Fabio Quartararo wants to see if it will be possible for him to race the 2019 Yamaha MotoGP bike in 2021 after a tough year on the 2020 M1.

Quartararo has won three grands prix in 2020, but has scored just one other top five from the 12 races run so far.

That inconsistent form has cost him the championship lead he held for much of the year to Joan Mir at Aragon – having also briefly lost it after the San Marino Grand Prix to Andrea Dovizioso.

This is in stark contrast to his form in his rookie campaign in 2019, in which he scored seven podiums across the campaign.

With his title hopes all but over following a crash in the European GP, which cast him 37 points adrift of Suzuki’s Mir, Quartararo admits “a lot” has to change at Yamaha for 2021.

PLUS: Where it all went wrong for 2020’s MotoGP title favourite

Due to COVID-19 cost-saving measures, Yamaha won’t be able to develop a new engine for 2021.

Quartararo is “worried” about this, but hopes to be able to use his 2019 machine if the rules allow.

“I’m worried but I’m hoping to see if we can use last year’s bike, if that’s possible or if we have to keep exactly the same one as this year,” Quartararo said, when asked about the engine freeze.

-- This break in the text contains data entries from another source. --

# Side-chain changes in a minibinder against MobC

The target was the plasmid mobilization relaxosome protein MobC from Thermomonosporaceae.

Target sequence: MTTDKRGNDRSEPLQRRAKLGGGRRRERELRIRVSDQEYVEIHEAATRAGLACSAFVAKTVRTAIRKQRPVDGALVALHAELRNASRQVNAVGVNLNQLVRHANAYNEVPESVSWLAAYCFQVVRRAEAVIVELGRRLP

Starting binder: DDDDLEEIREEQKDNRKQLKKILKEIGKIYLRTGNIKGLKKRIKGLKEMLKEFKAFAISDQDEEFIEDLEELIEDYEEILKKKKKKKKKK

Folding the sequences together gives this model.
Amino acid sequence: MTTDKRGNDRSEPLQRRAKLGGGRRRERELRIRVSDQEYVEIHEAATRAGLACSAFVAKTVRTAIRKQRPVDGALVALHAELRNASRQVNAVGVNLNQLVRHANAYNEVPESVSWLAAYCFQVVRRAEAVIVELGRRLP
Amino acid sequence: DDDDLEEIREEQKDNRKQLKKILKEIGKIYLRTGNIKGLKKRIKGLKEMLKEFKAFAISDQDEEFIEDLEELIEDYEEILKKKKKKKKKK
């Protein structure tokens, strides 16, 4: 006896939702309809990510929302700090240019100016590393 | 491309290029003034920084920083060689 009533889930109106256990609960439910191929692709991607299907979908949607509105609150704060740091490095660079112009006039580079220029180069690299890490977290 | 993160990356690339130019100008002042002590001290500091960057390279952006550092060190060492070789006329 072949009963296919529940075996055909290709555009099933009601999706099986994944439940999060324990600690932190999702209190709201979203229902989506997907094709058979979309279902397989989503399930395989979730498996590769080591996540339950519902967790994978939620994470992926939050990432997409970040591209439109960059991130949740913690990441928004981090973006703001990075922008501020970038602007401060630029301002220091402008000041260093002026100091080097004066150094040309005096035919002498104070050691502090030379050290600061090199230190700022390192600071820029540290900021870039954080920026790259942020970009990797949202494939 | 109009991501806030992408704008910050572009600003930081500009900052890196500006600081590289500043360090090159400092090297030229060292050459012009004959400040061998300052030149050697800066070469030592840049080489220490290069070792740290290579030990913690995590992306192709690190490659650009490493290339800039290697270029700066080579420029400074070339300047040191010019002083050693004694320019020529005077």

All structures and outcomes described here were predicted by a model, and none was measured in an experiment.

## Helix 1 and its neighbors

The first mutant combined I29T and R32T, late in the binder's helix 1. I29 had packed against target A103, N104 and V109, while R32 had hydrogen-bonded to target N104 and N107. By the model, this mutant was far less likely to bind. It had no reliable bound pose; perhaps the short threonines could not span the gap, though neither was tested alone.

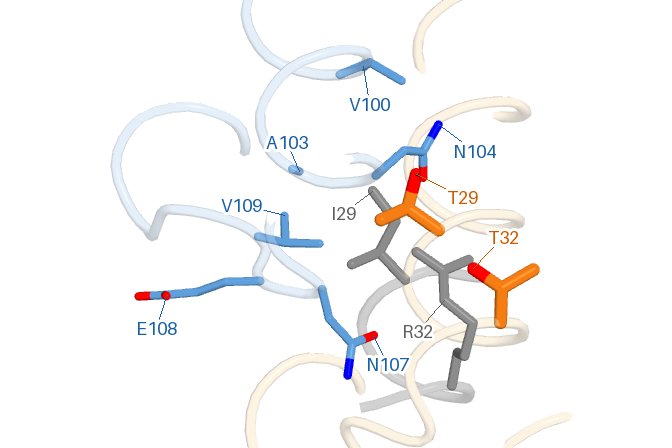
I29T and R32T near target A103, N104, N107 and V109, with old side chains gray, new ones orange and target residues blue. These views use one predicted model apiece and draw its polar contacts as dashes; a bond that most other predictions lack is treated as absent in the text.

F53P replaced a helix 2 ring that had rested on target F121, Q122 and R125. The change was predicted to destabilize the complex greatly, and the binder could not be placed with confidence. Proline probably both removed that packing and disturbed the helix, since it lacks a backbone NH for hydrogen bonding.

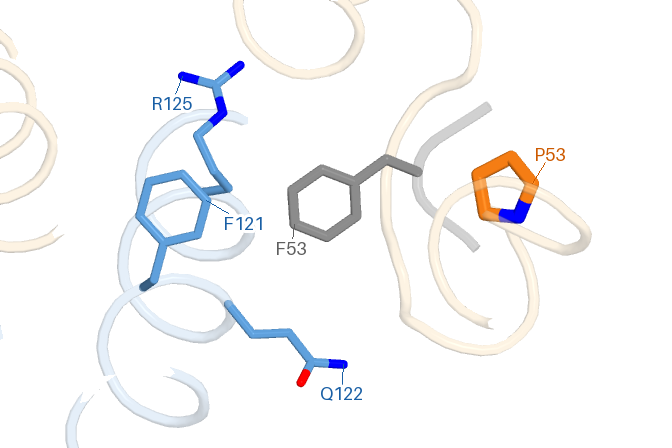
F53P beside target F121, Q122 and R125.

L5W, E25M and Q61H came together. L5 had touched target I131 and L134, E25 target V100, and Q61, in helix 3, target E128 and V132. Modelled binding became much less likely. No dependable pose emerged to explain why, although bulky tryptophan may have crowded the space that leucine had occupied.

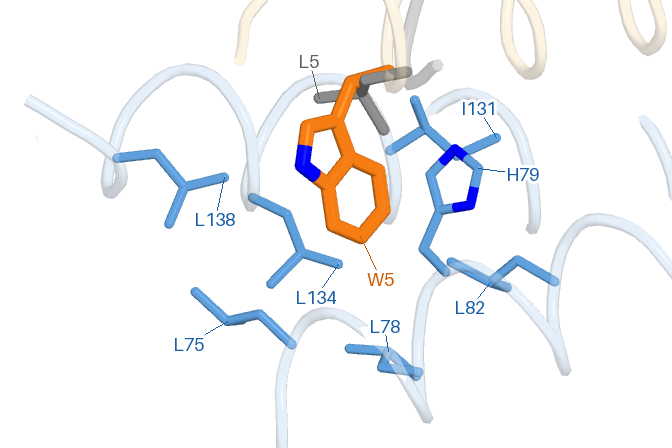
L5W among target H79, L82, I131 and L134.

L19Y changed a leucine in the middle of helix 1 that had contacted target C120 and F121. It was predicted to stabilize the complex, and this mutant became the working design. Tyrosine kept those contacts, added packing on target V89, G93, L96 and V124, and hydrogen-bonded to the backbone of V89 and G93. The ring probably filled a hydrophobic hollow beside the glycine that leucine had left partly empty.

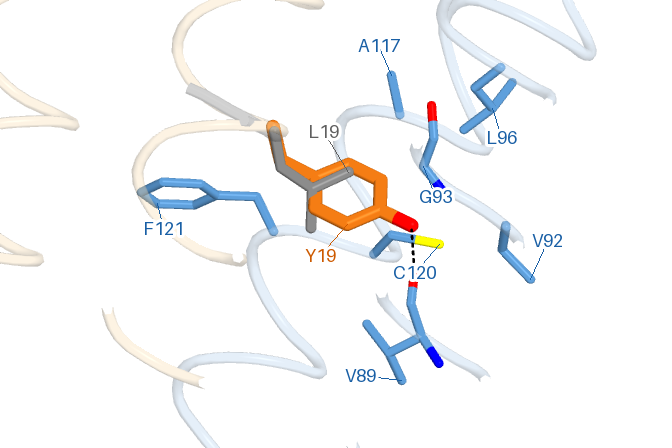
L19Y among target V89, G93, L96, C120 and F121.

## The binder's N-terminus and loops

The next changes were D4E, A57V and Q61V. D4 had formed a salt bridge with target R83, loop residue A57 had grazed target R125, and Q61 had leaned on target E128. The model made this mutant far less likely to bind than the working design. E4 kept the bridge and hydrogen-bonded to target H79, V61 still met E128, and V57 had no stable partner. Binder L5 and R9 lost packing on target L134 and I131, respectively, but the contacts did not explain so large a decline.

“But what is certain is that we have to change a lot of things in the way we work, not really in the team but in general with Yamaha.”

Factory Yamaha counterpart Valentino Rossi said last weekend the engine freeze is “not an excuse” for Yamaha not to improve its motor in 2021.

Quartararo’s Petronas SRT team-mate Franco Morbidelli currently rides what is essentially the 2019 M1, winning two races on it and scoring the most points of any Yamaha rider since the San Marino GP.

Quartararo admitted last Sunday the 2020 M1 never felt like it was his bike from his very first laps on it in testing.

“Actually, my first laps with the 2020 bike in really dry conditions – like I say the 2020 bike changed a lot from last year – I didn’t really feel like the bike was mine,” he said.

“When the bike is directly good from FP1, we make small changes and everything is perfect.

“But when you start and it’s difficult, you are lost.”